> What to produce
Where the string "helical" shows up in a line of the records, copy that line.

----- Provided data -----

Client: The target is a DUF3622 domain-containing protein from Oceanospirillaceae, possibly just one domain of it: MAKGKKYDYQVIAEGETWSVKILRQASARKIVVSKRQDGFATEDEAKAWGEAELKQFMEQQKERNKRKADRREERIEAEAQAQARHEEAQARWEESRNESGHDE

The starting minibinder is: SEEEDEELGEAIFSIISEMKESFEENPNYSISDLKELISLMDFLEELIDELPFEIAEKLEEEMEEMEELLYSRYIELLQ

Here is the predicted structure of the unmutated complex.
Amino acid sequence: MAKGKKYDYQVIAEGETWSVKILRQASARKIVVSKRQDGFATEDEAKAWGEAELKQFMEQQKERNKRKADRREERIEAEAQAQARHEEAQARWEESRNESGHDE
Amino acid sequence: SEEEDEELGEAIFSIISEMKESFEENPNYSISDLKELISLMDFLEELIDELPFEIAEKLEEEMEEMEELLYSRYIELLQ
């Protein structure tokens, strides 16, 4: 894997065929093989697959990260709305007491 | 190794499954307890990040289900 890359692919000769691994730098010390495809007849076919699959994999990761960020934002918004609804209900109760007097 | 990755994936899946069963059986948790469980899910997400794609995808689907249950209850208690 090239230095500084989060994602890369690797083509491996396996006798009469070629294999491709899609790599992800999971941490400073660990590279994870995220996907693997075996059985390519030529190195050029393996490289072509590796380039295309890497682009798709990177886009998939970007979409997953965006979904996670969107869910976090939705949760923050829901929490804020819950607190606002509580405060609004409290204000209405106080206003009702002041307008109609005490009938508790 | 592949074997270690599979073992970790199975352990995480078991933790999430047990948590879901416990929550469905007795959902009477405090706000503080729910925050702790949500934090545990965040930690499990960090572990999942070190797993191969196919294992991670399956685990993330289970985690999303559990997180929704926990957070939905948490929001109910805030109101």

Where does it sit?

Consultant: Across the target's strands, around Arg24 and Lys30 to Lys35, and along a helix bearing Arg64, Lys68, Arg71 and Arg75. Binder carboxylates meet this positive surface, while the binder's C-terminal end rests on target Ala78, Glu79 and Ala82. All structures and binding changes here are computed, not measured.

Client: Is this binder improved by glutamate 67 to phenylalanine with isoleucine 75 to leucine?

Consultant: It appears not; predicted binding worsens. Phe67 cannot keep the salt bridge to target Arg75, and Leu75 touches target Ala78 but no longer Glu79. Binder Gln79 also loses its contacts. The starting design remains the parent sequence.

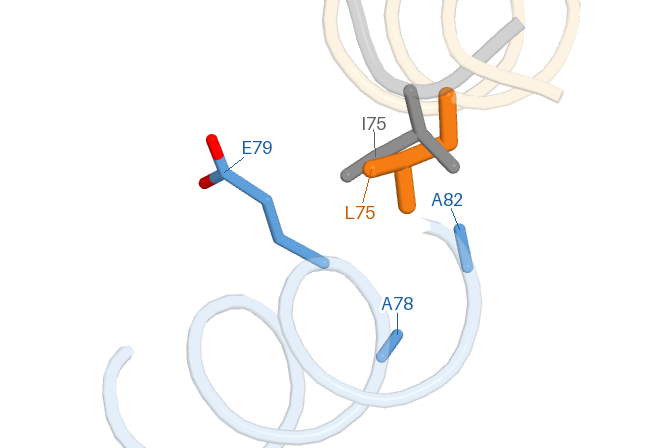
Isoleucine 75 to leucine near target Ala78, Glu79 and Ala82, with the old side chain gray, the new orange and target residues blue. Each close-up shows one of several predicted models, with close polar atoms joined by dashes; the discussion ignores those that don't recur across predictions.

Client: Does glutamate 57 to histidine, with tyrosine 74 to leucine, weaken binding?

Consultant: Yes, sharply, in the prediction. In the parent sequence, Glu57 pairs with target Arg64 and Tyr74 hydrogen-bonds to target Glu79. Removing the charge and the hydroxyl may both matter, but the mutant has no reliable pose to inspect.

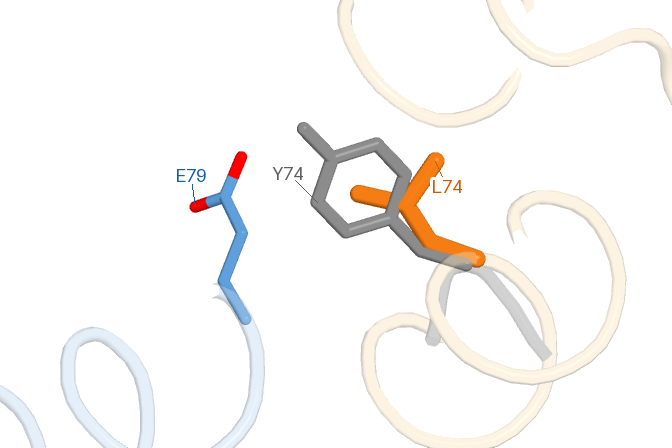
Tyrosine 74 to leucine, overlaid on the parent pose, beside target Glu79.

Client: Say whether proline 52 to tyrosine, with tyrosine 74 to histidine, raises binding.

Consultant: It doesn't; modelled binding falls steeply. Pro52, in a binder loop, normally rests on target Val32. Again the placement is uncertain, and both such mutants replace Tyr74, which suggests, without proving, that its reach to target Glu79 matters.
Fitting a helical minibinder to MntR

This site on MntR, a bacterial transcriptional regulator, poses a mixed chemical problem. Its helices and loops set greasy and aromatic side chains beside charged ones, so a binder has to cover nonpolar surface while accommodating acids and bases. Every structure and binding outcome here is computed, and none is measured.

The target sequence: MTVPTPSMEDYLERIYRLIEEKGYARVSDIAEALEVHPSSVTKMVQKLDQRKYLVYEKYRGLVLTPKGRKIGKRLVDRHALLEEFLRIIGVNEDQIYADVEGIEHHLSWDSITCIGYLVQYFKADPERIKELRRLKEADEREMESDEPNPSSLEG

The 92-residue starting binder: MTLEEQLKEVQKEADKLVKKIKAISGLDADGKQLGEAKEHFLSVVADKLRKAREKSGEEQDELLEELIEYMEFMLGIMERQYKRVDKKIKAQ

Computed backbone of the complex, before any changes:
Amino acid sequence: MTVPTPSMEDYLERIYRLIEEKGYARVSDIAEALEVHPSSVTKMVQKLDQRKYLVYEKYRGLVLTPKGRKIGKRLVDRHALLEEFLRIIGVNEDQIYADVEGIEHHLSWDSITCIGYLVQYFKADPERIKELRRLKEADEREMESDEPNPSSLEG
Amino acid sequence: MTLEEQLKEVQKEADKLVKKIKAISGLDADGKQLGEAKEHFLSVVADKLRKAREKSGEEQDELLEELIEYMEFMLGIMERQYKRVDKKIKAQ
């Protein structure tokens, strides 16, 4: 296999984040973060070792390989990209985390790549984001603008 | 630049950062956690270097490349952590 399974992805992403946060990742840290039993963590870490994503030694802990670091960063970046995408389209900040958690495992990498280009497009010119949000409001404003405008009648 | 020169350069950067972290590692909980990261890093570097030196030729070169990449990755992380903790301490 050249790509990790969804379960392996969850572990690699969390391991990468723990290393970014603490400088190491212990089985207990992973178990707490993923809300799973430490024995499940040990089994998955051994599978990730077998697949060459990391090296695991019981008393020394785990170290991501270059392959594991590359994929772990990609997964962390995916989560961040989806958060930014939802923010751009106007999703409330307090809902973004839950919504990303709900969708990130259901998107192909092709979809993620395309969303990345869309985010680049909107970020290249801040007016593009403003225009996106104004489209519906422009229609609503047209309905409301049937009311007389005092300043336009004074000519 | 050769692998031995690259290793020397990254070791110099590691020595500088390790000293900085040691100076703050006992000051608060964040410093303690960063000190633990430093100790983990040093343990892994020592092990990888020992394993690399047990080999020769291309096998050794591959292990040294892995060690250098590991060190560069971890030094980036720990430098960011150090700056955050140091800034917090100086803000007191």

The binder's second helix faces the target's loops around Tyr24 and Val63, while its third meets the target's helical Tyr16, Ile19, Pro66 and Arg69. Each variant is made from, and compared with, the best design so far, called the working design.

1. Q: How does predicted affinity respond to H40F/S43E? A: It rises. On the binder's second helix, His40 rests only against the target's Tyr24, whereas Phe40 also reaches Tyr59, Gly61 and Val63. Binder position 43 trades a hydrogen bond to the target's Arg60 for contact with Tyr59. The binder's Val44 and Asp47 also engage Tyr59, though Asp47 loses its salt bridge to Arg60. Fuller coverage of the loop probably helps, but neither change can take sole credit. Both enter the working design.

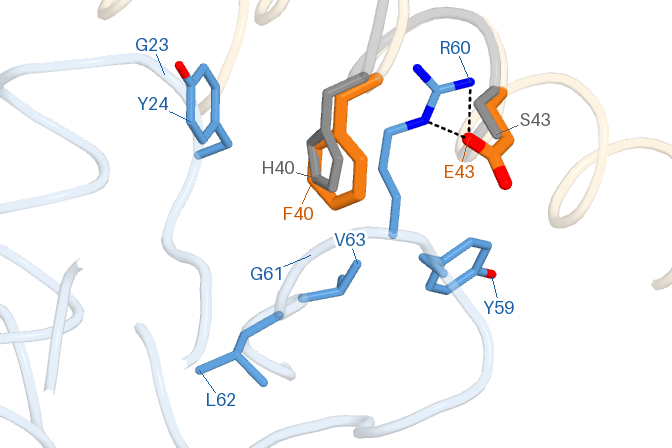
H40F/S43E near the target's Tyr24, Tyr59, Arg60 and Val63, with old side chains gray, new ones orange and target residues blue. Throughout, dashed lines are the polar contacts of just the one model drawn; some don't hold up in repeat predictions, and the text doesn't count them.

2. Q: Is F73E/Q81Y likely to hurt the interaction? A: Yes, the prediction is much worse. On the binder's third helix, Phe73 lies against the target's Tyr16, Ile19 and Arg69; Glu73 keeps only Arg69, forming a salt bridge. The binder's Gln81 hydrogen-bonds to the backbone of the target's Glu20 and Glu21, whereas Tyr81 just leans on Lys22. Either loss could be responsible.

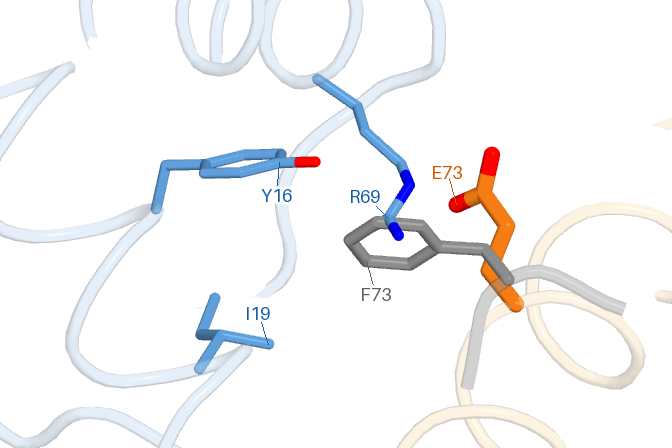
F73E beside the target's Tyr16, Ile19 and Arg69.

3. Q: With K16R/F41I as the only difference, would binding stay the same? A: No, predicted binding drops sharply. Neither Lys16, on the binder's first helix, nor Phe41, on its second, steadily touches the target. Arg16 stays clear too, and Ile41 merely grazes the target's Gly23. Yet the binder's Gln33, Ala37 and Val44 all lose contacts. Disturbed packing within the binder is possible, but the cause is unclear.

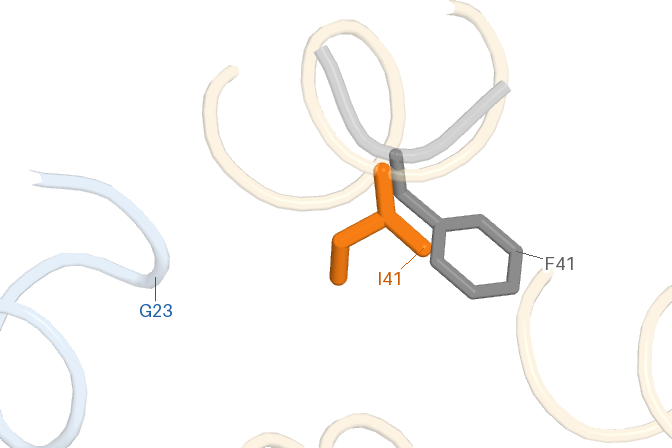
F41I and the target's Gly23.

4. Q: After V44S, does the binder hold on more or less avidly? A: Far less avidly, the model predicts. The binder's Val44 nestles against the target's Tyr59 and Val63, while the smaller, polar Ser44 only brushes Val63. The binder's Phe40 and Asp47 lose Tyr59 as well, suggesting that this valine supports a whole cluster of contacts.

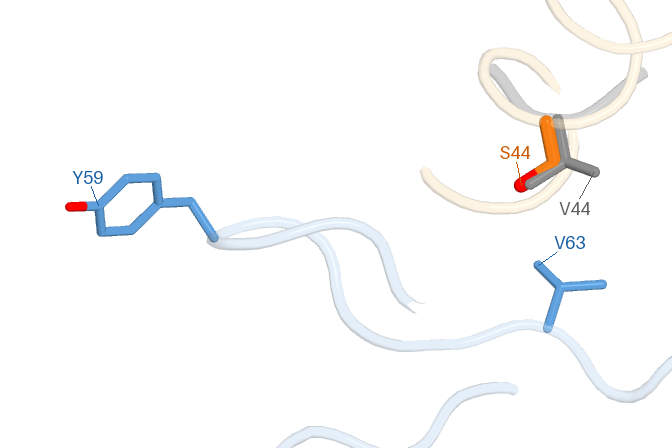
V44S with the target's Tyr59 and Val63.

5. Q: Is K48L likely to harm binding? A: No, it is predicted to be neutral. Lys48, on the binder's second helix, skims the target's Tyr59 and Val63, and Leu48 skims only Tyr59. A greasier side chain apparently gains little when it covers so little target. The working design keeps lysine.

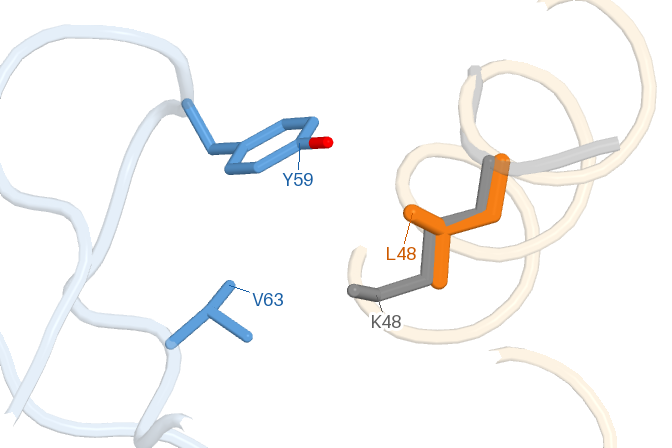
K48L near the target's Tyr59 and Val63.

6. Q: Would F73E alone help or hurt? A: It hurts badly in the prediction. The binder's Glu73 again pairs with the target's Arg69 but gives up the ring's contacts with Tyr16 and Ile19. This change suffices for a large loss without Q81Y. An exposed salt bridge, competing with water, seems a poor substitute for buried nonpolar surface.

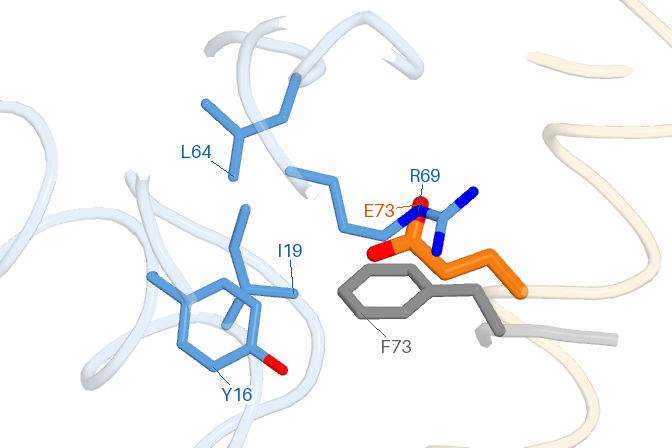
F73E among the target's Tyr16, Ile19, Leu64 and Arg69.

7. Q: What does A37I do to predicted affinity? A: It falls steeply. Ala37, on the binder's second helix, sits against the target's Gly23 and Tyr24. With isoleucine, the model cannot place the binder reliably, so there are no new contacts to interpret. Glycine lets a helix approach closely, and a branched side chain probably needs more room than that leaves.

-----

> Your solution
Fitting a helical minibinder to MntR
The binder's second helix faces the target's loops around Tyr24 and Val63, while its third meets the target's helical Tyr16, Ile19, Pro66 and Arg69. Each variant is made from, and compared with, the best design so far, called the working design.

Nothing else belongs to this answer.